Crâne qui roule et tourneboule
Quel chapeau te couvrait la tête
Une calotte ?
Une casquette ?
Que vendais-tu à la sauvette
Du Jésus ou de la courbette ?
Crâne qui roule et tourneboule
Quand tu avais, de ton vivant
Une langue derrière tes dents
Etais-tu poète ou menteur
Politiqueur ou bien chanteur
Qui es-tu revenant de terre
Tes yeux vides sont pleins de mystère
Quand ils pouvaient rire ou pleurer
As-tu aimé ?
As-tu aimé ?
The Cemetery
The gravediggers are bowling
Whipping boys, kingpins
"Enough with your old bones, leave room for the kids"
Shout the newly dead
Skull rolls and whirls
Who are you, revenant from the earth
Your empty eyes are full of mystery
Before the shovel, before the pickaxe
What did you look like, noggin?
Skull that rolls and whirls
What hat was on your head?
A cap?
A cap?
What did you sell in haste?
Some Jesus or low bows?
Skull that rolls and whirls
When you had, during your life
A tongue behind those teeth
Were you poet or liar
Politician or singer
Who are you, revenant from the earth
Your empty eyes are full of mystery
When they could laugh or cry
Did you love?
Did you love?
First, a few notes on the translation because it doesn't do justice to Hallyday's word play. "Têtes de turcs, têtes de kings" would have literally been "Heads of Turks, heads of kings", but in the first part, I translated it to what that expression means, and in the second, offered a bowling pun that matches the songwriter's intent. The word "tourneboule" ("whirls") sounds literally like "turn-ball" which is also part of the bowling image. Finally, "calotte" and "casquette" are both "caps" in English, resisting efforts to translate them differently. A translation meant to be sung and recorded would doubtless substitute one of them for a different hat, if one ending in "-ap" were found.

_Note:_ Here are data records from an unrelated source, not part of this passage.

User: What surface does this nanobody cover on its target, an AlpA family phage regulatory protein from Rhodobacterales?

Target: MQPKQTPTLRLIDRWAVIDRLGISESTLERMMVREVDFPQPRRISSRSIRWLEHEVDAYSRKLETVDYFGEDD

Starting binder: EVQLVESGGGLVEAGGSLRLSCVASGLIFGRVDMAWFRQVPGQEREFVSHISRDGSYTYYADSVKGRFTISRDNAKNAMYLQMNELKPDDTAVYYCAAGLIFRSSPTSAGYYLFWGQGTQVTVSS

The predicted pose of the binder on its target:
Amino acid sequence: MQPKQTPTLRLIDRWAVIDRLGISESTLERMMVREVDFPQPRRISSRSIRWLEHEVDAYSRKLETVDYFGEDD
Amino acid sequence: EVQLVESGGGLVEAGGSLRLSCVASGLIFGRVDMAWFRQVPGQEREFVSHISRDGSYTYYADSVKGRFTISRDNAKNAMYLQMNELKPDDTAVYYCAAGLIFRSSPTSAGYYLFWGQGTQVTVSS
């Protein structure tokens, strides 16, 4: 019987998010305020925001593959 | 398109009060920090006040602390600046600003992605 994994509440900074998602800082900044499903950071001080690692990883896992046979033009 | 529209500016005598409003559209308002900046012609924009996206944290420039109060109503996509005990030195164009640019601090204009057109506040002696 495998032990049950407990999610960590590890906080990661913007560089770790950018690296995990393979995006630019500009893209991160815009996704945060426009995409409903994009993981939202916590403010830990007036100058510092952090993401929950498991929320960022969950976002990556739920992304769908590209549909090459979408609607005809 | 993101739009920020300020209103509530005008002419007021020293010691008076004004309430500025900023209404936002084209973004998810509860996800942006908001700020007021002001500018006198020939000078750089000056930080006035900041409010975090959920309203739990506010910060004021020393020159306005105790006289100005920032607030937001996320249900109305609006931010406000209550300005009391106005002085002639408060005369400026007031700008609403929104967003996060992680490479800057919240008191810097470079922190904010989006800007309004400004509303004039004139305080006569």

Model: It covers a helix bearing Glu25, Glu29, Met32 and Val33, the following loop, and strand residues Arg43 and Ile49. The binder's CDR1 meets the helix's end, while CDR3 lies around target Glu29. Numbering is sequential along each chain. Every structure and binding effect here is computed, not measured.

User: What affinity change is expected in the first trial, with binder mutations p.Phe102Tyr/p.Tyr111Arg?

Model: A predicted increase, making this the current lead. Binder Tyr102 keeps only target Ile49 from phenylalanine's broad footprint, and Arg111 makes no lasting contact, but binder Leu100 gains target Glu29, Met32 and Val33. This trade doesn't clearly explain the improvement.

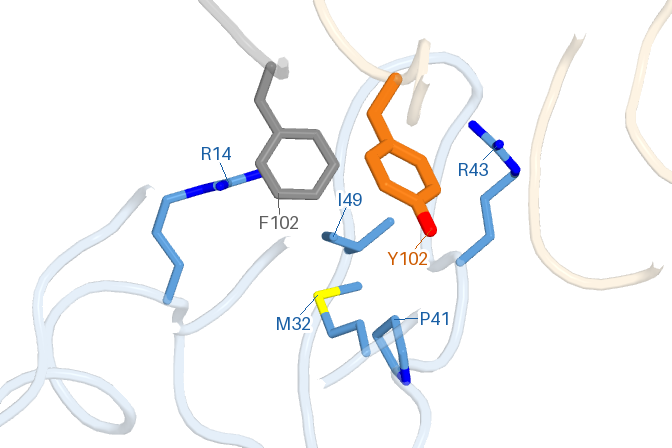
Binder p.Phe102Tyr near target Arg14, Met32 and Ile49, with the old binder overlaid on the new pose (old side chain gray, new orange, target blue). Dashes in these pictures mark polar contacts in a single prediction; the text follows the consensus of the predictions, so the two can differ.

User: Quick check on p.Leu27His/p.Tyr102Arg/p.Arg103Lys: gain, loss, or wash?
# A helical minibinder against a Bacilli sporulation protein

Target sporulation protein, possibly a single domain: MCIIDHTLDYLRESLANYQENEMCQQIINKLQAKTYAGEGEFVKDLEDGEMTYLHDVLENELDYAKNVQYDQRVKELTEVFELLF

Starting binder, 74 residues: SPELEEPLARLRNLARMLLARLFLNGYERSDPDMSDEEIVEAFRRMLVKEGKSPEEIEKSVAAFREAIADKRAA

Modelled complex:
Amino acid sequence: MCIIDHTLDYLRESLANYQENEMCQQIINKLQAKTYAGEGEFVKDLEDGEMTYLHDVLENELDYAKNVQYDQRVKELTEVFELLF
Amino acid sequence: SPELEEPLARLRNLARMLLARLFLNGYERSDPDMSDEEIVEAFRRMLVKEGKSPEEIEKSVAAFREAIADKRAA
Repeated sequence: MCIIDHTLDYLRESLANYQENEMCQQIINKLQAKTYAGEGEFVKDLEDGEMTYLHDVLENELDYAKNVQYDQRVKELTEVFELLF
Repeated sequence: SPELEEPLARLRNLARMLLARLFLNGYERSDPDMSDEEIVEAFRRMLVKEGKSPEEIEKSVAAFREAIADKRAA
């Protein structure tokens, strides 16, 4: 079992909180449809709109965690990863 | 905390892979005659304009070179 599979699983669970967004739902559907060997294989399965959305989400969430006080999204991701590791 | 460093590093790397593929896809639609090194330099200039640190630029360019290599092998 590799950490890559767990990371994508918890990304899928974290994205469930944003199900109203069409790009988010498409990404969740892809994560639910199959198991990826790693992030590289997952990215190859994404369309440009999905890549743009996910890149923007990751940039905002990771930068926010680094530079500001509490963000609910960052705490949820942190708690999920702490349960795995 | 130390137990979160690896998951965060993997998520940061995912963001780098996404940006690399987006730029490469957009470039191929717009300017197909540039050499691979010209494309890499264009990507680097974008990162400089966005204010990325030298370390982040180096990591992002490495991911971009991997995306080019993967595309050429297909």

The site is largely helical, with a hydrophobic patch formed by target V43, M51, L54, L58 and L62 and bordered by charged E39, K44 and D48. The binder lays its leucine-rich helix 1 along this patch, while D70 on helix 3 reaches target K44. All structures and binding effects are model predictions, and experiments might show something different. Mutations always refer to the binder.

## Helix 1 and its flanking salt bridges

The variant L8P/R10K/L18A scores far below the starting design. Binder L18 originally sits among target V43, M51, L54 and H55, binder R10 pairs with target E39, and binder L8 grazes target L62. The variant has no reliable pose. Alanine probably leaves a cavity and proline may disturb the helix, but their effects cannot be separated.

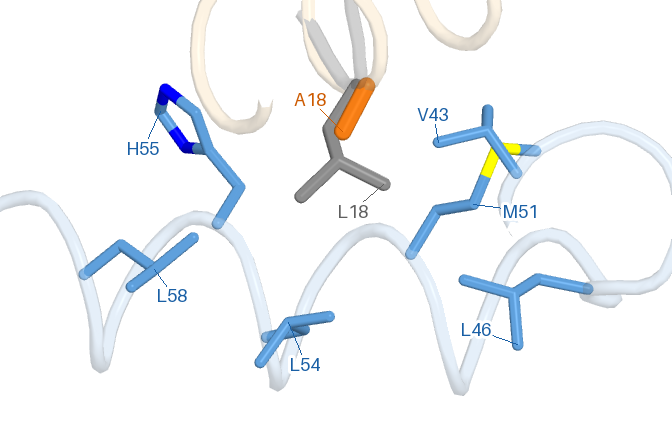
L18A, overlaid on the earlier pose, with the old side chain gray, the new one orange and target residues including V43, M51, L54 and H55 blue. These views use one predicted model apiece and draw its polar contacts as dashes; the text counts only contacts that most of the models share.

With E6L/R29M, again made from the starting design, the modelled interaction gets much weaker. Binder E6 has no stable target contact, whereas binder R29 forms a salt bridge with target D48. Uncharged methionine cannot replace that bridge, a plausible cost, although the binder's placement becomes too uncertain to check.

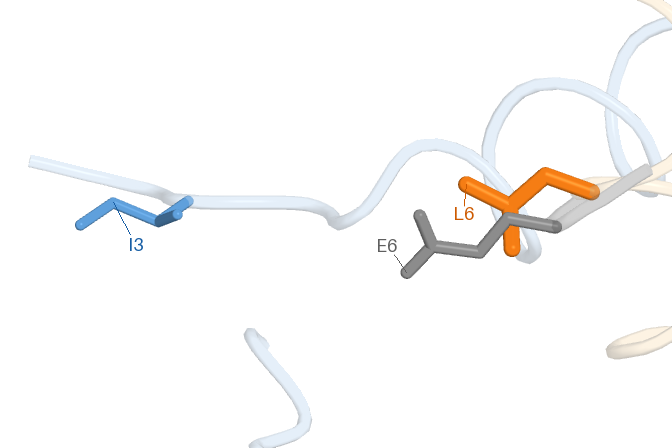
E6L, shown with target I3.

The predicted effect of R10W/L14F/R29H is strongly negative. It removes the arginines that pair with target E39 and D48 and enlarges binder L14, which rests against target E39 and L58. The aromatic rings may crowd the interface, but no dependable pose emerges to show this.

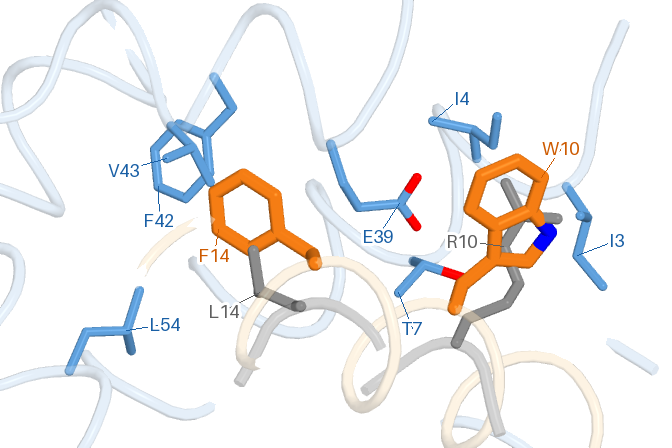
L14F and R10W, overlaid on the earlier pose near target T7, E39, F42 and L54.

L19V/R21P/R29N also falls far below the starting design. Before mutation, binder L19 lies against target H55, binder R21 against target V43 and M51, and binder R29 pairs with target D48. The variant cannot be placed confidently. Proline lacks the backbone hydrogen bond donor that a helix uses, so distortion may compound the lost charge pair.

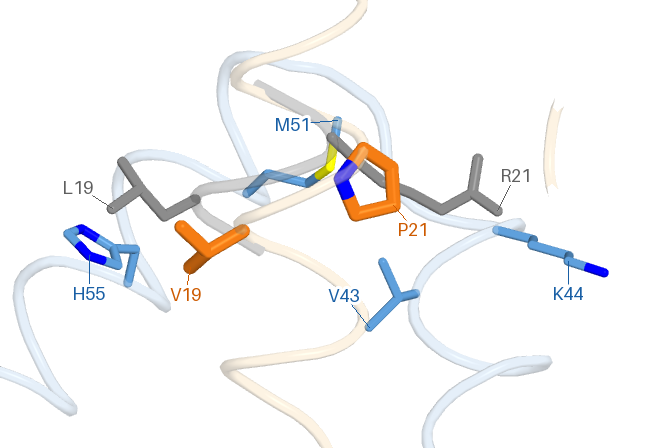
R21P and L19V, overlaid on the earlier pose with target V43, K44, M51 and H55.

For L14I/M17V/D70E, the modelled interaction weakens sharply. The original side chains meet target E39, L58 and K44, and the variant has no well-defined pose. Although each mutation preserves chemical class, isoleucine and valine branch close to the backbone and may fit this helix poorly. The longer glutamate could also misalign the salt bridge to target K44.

Though this peppy number is filled with black comedy, it does have its poignant moments. The newly dead shouting for the older generation to make way for the younger is both an image of the cemetery as clearing house for the living, and a reminder that skulls are being thrown about to make room for the youthful Ophelia. And with the final question, the Hamlet of the song takes a step away from the Hamlet of the play, giving an emotional context to the cadavers around him. Did they love? Did HE? And in Hallyday's opinion, is that the better mark of a life well lived? Hamlet-as-written cannot succeed until he takes his revenge, but Hallyday's Hamlet cannot win unless he knows love. And Ophelia's death may mean he's already lost.